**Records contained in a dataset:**
*** Block opens ***

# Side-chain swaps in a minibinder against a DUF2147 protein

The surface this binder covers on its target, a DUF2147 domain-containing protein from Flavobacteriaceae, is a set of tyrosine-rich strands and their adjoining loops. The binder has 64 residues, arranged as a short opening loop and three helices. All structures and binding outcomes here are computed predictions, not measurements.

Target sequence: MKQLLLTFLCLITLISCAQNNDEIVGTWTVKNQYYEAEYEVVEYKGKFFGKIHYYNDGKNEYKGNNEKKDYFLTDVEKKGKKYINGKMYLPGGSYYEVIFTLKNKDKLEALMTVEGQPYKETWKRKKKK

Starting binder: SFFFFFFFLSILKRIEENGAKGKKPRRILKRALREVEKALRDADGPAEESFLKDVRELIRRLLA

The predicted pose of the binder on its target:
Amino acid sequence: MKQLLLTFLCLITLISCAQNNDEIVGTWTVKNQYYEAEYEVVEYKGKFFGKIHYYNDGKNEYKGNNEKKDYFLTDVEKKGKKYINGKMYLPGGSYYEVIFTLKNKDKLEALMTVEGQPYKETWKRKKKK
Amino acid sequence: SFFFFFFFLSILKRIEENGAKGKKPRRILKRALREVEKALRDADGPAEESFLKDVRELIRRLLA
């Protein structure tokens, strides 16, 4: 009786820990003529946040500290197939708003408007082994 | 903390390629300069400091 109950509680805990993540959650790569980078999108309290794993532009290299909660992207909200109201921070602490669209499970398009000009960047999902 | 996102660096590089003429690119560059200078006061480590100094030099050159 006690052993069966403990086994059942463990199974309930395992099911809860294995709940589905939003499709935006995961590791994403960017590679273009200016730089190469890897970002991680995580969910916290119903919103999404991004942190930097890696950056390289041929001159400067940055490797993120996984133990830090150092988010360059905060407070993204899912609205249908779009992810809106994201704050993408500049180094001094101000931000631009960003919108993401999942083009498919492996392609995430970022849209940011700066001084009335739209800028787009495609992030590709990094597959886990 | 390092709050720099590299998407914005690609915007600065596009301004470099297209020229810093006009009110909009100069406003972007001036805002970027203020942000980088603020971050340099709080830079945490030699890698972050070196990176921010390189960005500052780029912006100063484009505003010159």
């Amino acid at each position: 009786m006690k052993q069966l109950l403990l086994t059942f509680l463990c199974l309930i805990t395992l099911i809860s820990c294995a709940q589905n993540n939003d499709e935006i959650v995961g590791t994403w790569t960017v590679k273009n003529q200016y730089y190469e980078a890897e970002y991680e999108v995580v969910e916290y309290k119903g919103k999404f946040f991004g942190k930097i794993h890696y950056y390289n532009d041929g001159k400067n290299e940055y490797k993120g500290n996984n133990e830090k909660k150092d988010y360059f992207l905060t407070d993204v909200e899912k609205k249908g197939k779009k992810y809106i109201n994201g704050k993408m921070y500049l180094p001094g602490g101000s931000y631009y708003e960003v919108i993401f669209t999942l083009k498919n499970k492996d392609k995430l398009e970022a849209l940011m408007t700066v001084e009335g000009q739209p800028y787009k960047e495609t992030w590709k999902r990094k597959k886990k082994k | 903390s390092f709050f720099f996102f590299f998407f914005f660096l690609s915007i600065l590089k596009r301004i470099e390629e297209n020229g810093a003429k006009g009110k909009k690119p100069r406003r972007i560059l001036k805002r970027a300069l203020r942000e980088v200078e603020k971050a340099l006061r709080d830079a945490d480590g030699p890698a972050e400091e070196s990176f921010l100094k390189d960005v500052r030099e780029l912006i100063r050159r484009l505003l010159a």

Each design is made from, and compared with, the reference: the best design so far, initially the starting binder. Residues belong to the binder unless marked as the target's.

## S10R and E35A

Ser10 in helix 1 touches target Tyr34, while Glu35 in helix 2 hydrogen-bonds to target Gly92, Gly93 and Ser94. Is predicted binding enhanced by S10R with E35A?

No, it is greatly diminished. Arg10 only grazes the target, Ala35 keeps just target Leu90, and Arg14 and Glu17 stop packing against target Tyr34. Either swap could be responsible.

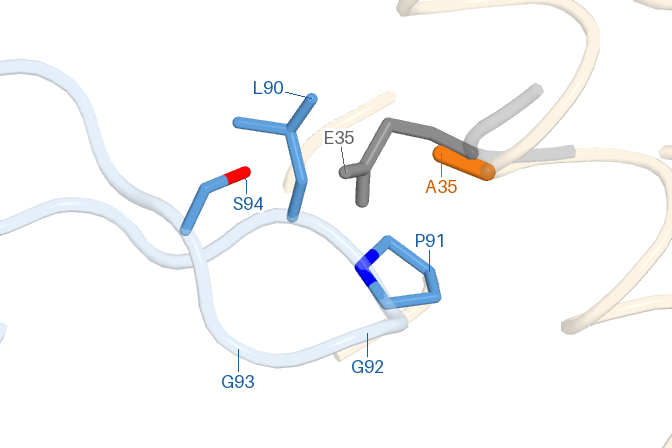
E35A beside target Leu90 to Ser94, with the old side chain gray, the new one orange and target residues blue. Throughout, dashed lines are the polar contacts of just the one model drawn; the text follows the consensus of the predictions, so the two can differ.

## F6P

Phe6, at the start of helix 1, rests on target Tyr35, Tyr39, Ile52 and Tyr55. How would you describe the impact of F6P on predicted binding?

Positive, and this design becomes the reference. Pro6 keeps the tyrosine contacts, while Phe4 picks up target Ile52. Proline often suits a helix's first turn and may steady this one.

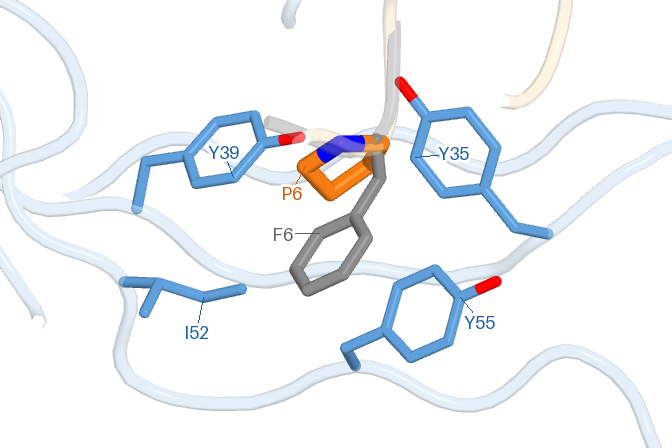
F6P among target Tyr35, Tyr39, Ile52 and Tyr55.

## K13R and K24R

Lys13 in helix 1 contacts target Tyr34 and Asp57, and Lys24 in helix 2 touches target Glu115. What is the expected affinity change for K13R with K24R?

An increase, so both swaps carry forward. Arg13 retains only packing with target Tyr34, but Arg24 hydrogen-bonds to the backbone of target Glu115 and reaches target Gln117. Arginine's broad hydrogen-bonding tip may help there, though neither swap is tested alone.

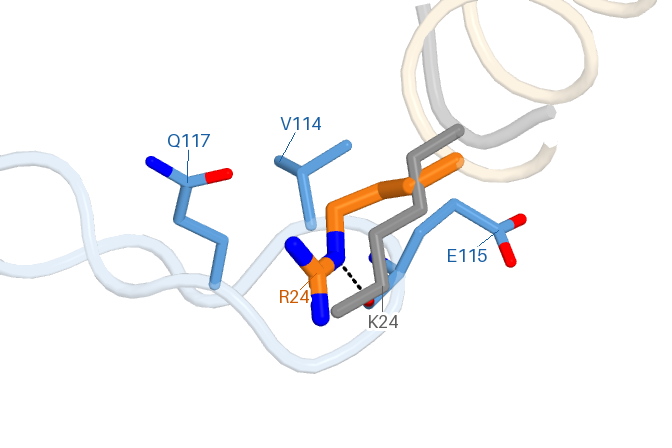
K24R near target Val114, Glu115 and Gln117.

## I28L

*** Block closes ***

**DIRECTIONS FOR THIS TASK:** The task calls for every record to be transcribed exactly, with no images included.

**PROBLEM SOLUTION:**
# Side-chain swaps in a minibinder against a DUF2147 protein

The surface this binder covers on its target, a DUF2147 domain-containing protein from Flavobacteriaceae, is a set of tyrosine-rich strands and their adjoining loops. The binder has 64 residues, arranged as a short opening loop and three helices. All structures and binding outcomes here are computed predictions, not measurements.

Target sequence: MKQLLLTFLCLITLISCAQNNDEIVGTWTVKNQYYEAEYEVVEYKGKFFGKIHYYNDGKNEYKGNNEKKDYFLTDVEKKGKKYINGKMYLPGGSYYEVIFTLKNKDKLEALMTVEGQPYKETWKRKKKK

Starting binder: SFFFFFFFLSILKRIEENGAKGKKPRRILKRALREVEKALRDADGPAEESFLKDVRELIRRLLA

The predicted pose of the binder on its target:
Amino acid sequence: MKQLLLTFLCLITLISCAQNNDEIVGTWTVKNQYYEAEYEVVEYKGKFFGKIHYYNDGKNEYKGNNEKKDYFLTDVEKKGKKYINGKMYLPGGSYYEVIFTLKNKDKLEALMTVEGQPYKETWKRKKKK
Amino acid sequence: SFFFFFFFLSILKRIEENGAKGKKPRRILKRALREVEKALRDADGPAEESFLKDVRELIRRLLA
């Protein structure tokens, strides 16, 4: 009786820990003529946040500290197939708003408007082994 | 903390390629300069400091 109950509680805990993540959650790569980078999108309290794993532009290299909660992207909200109201921070602490669209499970398009000009960047999902 | 996102660096590089003429690119560059200078006061480590100094030099050159 006690052993069966403990086994059942463990199974309930395992099911809860294995709940589905939003499709935006995961590791994403960017590679273009200016730089190469890897970002991680995580969910916290119903919103999404991004942190930097890696950056390289041929001159400067940055490797993120996984133990830090150092988010360059905060407070993204899912609205249908779009992810809106994201704050993408500049180094001094101000931000631009960003919108993401999942083009498919492996392609995430970022849209940011700066001084009335739209800028787009495609992030590709990094597959886990 | 390092709050720099590299998407914005690609915007600065596009301004470099297209020229810093006009009110909009100069406003972007001036805002970027203020942000980088603020971050340099709080830079945490030699890698972050070196990176921010390189960005500052780029912006100063484009505003010159």
């Amino acid at each position: 009786m006690k052993q069966l109950l403990l086994t059942f509680l463990c199974l309930i805990t395992l099911i809860s820990c294995a709940q589905n993540n939003d499709e935006i959650v995961g590791t994403w790569t960017v590679k273009n003529q200016y730089y190469e980078a890897e970002y991680e999108v995580v969910e916290y309290k119903g919103k999404f946040f991004g942190k930097i794993h890696y950056y390289n532009d041929g001159k400067n290299e940055y490797k993120g500290n996984n133990e830090k909660k150092d988010y360059f992207l905060t407070d993204v909200e899912k609205k249908g197939k779009k992810y809106i109201n994201g704050k993408m921070y500049l180094p001094g602490g101000s931000y631009y708003e960003v919108i993401f669209t999942l083009k498919n499970k492996d392609k995430l398009e970022a849209l940011m408007t700066v001084e009335g000009q739209p800028y787009k960047e495609t992030w590709k999902r990094k597959k886990k082994k | 903390s390092f709050f720099f996102f590299f998407f914005f660096l690609s915007i600065l590089k596009r301004i470099e390629e297209n020229g810093a003429k006009g009110k909009k690119p100069r406003r972007i560059l001036k805002r970027a300069l203020r942000e980088v200078e603020k971050a340099l006061r709080d830079a945490d480590g030699p890698a972050e400091e070196s990176f921010l100094k390189d960005v500052r030099e780029l912006i100063r050159r484009l505003l010159a």

Each design is made from, and compared with, the reference: the best design so far, initially the starting binder. Residues belong to the binder unless marked as the target's.

## S10R and E35A

Ser10 in helix 1 touches target Tyr34, while Glu35 in helix 2 hydrogen-bonds to target Gly92, Gly93 and Ser94. Is predicted binding enhanced by S10R with E35A?

No, it is greatly diminished. Arg10 only grazes the target, Ala35 keeps just target Leu90, and Arg14 and Glu17 stop packing against target Tyr34. Either swap could be responsible.

E35A beside target Leu90 to Ser94, with the old side chain gray, the new one orange and target residues blue. Throughout, dashed lines are the polar contacts of just the one model drawn; the text follows the consensus of the predictions, so the two can differ.

## F6P

Phe6, at the start of helix 1, rests on target Tyr35, Tyr39, Ile52 and Tyr55. How would you describe the impact of F6P on predicted binding?

Positive, and this design becomes the reference. Pro6 keeps the tyrosine contacts, while Phe4 picks up target Ile52. Proline often suits a helix's first turn and may steady this one.

F6P among target Tyr35, Tyr39, Ile52 and Tyr55.

## K13R and K24R

Lys13 in helix 1 contacts target Tyr34 and Asp57, and Lys24 in helix 2 touches target Glu115. What is the expected affinity change for K13R with K24R?

An increase, so both swaps carry forward. Arg13 retains only packing with target Tyr34, but Arg24 hydrogen-bonds to the backbone of target Glu115 and reaches target Gln117. Arginine's broad hydrogen-bonding tip may help there, though neither swap is tested alone.

K24R near target Val114, Glu115 and Gln117.

## I28L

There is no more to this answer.